### Overview of the 2026 Tax and Customs Control Plan

On March 12, the Official State Gazette published the new guidelines for the Annual Tax and Customs Control Plan of 2026. While this resolution announces no new taxes or additional obligations for citizens, it significantly updates how the Treasury monitors the digital economy, which is increasingly relevant in our day-to-day financial transactions.

### Empowering the Tax Agency with Information

The Tax Agency’s enhanced access to data marks a radical shift in fiscal control. The new regulations extend the Treasury’s reach into areas such as mobile payments, neobanks, Fintech platforms, and second-hand sales platforms. The essence of this change is not about raising taxes; rather, it’s about the increased visibility into the income streams of citizens as digital transactions proliferate.

### New Financial Information Reporting

A focal point of the 2026 plan is the acquisition of new financial information from various payment platforms. The Tax Agency will receive monthly data on the ownership of bank accounts and the income generated by businesses and professionals utilizing mobile payment options, including Bizum. As a result, Bizum is now categorized with traditional credit cards, intensifying the scrutiny on transactions that once flew under the radar.

### Expanding Reporting Obligations

Previously, the reporting responsibility primarily lay with conventional banking entities. However, the digital economy’s rapid expansion necessitates broader reporting obligations. Now, even neobanks and other digital payment systems must periodically report specific data concerning professional profiles and significant financial transactions. This extensive data collection offers the Treasury a more complete picture of previously obscure financial flows.

### Neobanks in Focus

To address the unique challenges posed by digital financial entities such as neobanks, the plan highlights the need for enhanced scrutiny. These banks operate mainly through technological platforms and often lack a physical presence in Spain. While the Treasury aims to track potential discrepancies in income reporting, it does not penalize users simply for holding accounts with neobanks like Revolut or N26.

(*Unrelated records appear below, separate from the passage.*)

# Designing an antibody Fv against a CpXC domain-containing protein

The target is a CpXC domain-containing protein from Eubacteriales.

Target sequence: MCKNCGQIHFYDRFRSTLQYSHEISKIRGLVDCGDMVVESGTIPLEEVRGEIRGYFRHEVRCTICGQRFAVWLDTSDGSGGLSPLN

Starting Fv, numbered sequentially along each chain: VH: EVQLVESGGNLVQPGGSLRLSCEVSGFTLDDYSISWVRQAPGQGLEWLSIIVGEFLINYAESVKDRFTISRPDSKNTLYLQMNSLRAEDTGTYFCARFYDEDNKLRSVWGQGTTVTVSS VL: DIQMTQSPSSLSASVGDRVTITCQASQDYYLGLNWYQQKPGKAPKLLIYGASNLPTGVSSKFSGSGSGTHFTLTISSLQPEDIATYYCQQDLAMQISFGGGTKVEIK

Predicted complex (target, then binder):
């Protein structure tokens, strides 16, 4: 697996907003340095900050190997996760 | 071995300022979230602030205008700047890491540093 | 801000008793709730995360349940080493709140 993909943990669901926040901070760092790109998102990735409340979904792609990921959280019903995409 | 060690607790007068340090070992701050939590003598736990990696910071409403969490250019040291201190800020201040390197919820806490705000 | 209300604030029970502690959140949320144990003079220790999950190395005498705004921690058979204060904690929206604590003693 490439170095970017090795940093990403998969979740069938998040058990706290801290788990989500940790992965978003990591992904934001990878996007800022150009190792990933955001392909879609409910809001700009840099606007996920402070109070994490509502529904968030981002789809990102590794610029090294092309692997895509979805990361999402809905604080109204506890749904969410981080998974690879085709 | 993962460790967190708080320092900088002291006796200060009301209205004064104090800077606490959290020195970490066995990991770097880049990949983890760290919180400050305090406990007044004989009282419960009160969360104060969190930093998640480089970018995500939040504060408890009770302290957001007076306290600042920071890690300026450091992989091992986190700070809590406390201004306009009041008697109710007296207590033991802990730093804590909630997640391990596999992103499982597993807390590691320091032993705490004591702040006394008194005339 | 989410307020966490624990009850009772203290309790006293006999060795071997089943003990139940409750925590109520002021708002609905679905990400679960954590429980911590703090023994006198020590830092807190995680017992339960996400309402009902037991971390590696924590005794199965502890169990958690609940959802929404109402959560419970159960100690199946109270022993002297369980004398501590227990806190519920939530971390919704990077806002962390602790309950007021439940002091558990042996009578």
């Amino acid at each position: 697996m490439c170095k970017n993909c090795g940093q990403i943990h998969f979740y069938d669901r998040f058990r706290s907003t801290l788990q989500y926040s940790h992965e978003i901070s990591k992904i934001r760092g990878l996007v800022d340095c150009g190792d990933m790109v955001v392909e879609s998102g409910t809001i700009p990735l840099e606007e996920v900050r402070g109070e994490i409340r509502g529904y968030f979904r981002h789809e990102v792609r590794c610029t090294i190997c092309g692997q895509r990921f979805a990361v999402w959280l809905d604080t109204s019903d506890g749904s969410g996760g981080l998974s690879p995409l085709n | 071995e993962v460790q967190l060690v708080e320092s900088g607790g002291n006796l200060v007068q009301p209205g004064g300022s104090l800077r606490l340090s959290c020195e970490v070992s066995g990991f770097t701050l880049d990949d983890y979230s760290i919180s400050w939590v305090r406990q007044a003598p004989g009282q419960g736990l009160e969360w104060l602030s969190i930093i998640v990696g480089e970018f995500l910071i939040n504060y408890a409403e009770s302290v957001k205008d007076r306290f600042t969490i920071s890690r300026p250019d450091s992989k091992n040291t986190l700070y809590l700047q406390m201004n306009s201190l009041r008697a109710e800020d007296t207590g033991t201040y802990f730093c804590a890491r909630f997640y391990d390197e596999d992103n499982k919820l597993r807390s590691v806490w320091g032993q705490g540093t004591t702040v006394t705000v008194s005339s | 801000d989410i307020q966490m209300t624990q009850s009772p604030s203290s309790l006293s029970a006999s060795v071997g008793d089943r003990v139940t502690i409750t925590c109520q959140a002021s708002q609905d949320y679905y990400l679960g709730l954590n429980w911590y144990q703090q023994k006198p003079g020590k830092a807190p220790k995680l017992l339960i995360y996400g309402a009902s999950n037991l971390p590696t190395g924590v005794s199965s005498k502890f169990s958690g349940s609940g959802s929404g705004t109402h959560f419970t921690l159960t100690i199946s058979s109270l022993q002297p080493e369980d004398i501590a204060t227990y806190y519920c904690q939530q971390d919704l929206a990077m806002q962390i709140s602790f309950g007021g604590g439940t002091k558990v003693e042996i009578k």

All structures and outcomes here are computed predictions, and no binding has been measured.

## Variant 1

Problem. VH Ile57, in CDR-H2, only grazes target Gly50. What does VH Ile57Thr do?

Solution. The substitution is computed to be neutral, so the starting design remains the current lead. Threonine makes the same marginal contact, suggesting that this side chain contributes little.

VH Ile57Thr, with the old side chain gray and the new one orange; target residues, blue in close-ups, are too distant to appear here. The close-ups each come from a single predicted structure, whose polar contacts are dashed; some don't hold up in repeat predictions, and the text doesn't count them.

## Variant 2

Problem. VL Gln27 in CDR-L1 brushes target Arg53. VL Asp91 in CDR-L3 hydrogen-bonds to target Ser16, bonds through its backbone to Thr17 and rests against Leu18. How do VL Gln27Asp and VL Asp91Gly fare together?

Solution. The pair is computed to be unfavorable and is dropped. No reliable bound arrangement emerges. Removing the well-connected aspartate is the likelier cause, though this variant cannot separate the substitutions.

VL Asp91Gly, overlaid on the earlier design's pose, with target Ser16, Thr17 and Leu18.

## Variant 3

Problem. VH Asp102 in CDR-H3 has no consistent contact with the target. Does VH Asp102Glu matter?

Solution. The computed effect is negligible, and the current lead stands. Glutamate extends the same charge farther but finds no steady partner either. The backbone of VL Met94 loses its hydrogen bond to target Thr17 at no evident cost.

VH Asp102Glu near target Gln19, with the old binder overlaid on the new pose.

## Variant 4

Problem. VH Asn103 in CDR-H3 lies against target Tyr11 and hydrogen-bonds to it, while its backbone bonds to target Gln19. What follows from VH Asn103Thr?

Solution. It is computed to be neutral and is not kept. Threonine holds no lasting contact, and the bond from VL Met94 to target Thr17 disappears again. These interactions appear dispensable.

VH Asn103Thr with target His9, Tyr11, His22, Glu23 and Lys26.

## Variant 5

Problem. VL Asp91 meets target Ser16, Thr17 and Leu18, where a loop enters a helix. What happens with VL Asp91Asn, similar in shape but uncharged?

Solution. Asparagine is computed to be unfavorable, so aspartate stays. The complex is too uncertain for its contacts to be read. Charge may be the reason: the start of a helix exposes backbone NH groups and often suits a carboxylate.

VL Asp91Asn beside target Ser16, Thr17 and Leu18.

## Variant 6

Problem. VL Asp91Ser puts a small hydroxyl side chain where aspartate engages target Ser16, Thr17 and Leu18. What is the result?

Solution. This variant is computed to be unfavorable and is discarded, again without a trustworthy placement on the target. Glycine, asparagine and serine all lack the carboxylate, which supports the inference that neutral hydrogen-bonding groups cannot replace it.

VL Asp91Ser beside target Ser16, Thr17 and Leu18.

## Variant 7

### Online Selling and the DAC7 Directive

Another significant area of focus within the 2026 plan is online sales platforms, such as Wallapop and Vinted. The BOE has noted a remarkable growth in transactions on these platforms, doubling between 2020 and 2025. Under the European DAC7 directive, these platforms are now required to report the income of sellers to the Treasury. This enables the Treasury to cross-reference declared earnings with reported income and investigate discrepancies effectively.

### The Critical Distinction: Individual vs. Professional Use

The new regulations put particular emphasis on differentiating between individual and professional transactions. Platforms are only required to report data for users using their services in a business capacity or those engaging in high-frequency transactions indicative of a hidden economy. Casual users selling personal items will remain unaffected, but professionals circumventing tax obligations will find themselves in the Treasury’s crosshairs.

### Implications for Freelancers and Business Owners

If you’re a freelancer or a business owner using Bizum or a similar platform for customer transactions, the landscape has changed significantly. These payment methods are now subject to Treasury reporting. This advancement allows for a more efficient and expedient process in comparing declared income with actual earnings reported to the Treasury, closing the gap on tax evasion strategies.

By fostering transparency in the burgeoning digital economy, the 2026 Tax and Customs Control Plan aims to create a fairer fiscal landscape that effectively adapts to modern financial practices.